We will continue to organically invest in the innovative care models we’ve become known for pioneering while fully welcoming those organizations who wish to partner for a successful strategic future positioning.

– Chapters Health System CEO Andrew Molosky

In Hope Health Care, Chapters Health found an affiliate that can help build upon its commitment to the Program of All-Inclusive Care for the Elderly (PACE). The Medicare and Medicaid program is a signature offering for Hope Health Care known within the organization as Hope PACE. It helps elderly populations with services such as primary care, dentistry, emergency services, hospital care and meals without going to a nursing home or other facility.

“We’ve set our course to reinvent how chronic illness is managed in our communities and it will come through a balanced approach to managing core operations, organizational affiliations and disruptive innovation program launches,” Molosky said. “When taken in totality it will continue to be one of the most diversified portfolios of service offerings in the risk-based environment. There will be a concerted focus on actively managing federal, state and privatized revenue streams each with a value-based core.”

Empath Health

Also in Florida is the nonprofit post-acute care provider Empath Health. Established in 2014, the organization is now a parent company to 17 affiliates and two philanthropic foundations, with more than 23,000 people enrolled in its programs.

Its hospice brands include Suncoast Hospice, Suncoast Hospice of Hillsborough, Hospice of Marion County and Tidewell Hospice, which collectively operate throughout the state.

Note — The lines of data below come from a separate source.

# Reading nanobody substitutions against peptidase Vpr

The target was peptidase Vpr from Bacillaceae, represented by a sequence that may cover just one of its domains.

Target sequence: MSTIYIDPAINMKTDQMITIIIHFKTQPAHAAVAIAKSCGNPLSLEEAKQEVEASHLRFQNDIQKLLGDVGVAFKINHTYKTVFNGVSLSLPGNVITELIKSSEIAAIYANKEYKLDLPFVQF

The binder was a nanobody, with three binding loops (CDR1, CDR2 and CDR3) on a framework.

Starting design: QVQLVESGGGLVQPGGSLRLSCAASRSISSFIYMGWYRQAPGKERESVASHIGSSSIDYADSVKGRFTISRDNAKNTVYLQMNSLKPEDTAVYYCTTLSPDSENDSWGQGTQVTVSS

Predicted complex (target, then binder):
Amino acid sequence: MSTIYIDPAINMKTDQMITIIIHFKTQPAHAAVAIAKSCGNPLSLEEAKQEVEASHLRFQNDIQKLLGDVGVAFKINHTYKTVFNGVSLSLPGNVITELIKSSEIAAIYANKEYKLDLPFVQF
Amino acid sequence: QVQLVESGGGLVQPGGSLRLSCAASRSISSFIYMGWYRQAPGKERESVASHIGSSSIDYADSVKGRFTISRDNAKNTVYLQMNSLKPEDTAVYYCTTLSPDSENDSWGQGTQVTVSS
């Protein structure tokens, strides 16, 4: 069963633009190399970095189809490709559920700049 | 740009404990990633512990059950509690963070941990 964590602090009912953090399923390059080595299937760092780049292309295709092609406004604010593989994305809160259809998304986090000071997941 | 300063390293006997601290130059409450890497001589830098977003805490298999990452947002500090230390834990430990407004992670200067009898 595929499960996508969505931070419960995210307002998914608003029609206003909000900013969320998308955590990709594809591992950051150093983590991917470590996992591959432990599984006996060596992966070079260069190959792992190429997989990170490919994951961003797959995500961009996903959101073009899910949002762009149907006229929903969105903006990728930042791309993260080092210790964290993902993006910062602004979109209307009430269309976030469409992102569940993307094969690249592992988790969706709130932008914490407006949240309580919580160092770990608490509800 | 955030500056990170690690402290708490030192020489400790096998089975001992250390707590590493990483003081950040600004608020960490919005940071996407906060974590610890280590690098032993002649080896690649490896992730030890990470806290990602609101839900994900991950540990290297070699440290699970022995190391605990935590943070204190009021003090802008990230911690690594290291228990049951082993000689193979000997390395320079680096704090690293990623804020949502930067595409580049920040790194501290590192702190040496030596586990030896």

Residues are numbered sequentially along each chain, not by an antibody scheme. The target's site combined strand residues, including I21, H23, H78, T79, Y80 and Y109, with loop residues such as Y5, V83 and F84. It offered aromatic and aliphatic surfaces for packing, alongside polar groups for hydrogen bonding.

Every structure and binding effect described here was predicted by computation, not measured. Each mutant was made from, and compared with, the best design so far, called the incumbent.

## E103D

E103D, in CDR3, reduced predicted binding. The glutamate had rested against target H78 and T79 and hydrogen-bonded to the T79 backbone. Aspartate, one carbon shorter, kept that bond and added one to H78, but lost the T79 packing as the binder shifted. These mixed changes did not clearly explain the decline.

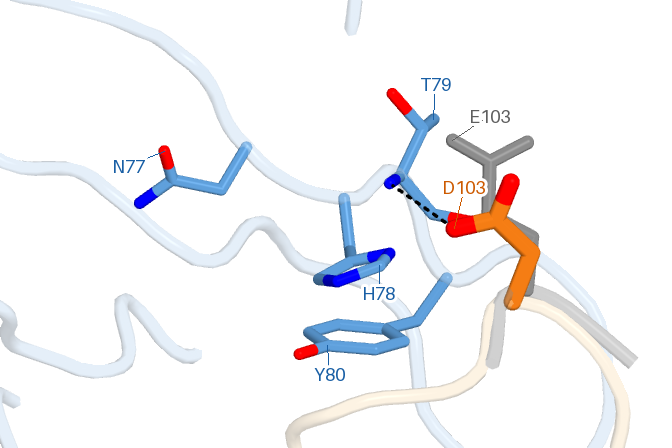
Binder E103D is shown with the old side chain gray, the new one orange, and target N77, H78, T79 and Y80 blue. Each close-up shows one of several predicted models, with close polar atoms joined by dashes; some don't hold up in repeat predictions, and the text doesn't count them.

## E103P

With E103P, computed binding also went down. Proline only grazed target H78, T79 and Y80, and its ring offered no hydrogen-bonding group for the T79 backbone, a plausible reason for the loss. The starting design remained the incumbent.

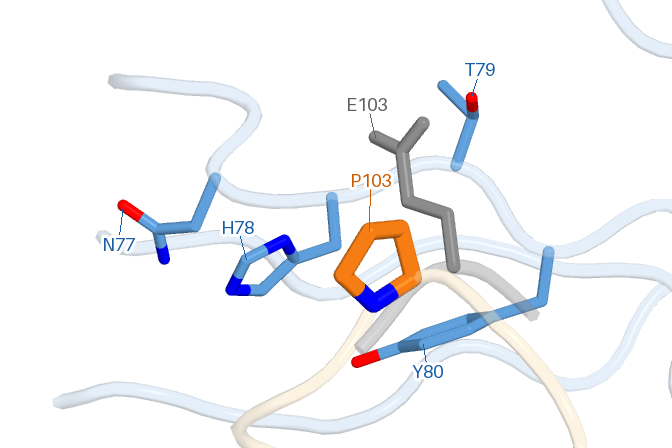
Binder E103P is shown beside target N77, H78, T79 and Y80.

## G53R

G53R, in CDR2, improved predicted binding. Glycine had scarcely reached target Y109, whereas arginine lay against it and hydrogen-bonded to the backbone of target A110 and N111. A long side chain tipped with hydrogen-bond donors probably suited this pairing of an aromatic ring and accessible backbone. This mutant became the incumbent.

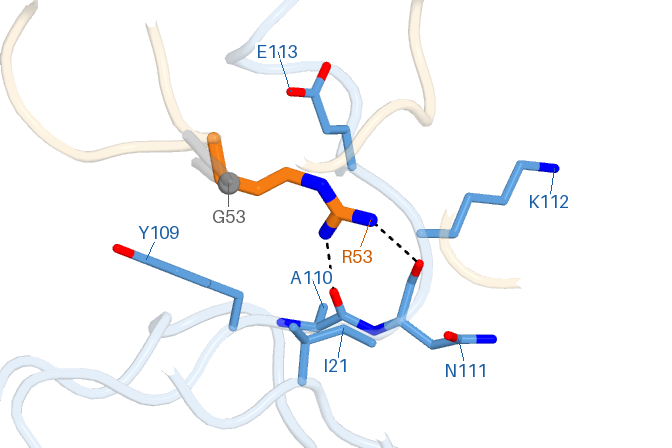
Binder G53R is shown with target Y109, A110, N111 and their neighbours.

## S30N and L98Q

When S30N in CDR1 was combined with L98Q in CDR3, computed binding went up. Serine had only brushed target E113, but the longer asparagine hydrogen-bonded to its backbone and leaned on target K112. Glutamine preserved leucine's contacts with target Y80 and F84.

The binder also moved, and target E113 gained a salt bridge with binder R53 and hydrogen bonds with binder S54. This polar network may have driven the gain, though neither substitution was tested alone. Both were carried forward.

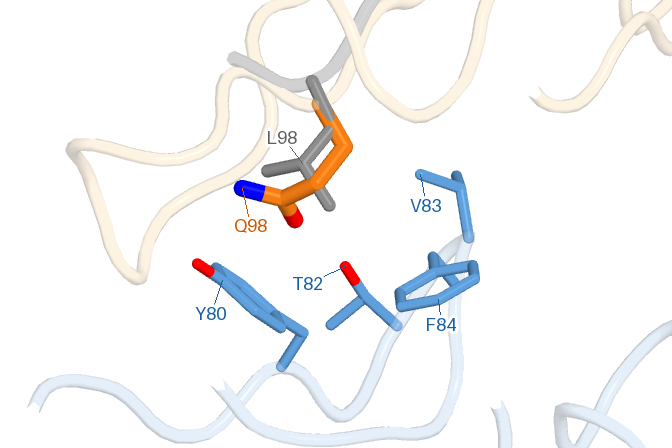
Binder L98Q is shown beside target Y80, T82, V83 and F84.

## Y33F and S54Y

Empath provides hospice, home health care, primary care, palliative care, PACE, AIDS and sexual wellness care, and adult day services to a combined total of more than 23,000 individuals. In 2020, it merged with fellow nonprofit Stratum Health, thus expanding its footprint and scope of services.

CEO Jonathan Fleece took the helm at Empath in January following the retirement of his predecessor Rafael Scuillo. Among his priorities in 2023 and beyond is the organization’s new “One Hospice” initiative, as well as efforts to further expand its care continuum.

Empath Health Empath Health
Empath Health CEO Jonathan Fleece

“In order for us to achieve both the quality and service outcomes that we seek, as well as to achieve our financial strength, as a strategic imperative we have to move forward in a ‘One Hospice’ direction,” Fleece told Hospice News in January. “That is basically standardizing our models of care, our support services, and our infrastructure (such as EMR systems). This is also very high on the 2023 agenda.”

The organization’s affiliate Tidewell Hospice also recently enhanced its clinical training program with a simulation lab at its Bradenton, Florida location. The lab is designed to give new hospice clinicians hands-on experience and hone their skills before they go out to engage directly with patients and families.

In addition to its hospice initiatives, the company is partnering with 10 other post-acute care providers to form the Accountable Care Organization (ACO), Responsive Care Partners, including several hospice and palliative care operators.

Empath has also been stepping up its investments in care models like PACE and adult day services. It opened a new adult day center, including a suite of veterans-specific services, in November of last year.

The company’s affiliate Suncoast acquired its PACE program in 2012, prior to the formation of Empath in 2014. Under Empath’s wings, the program has continued to expand.

“Health care historically has just been so fragmented, so siloed and uncoordinated. It increases costs. It reduces outcomes. It makes the patient experience less than ideal,” Fleece said. “It sort of circles all the way back to what Empath and full-life care really is, to bring health care closer together and do better with care coordination, care navigation, and achieve better outcomes for less cost.”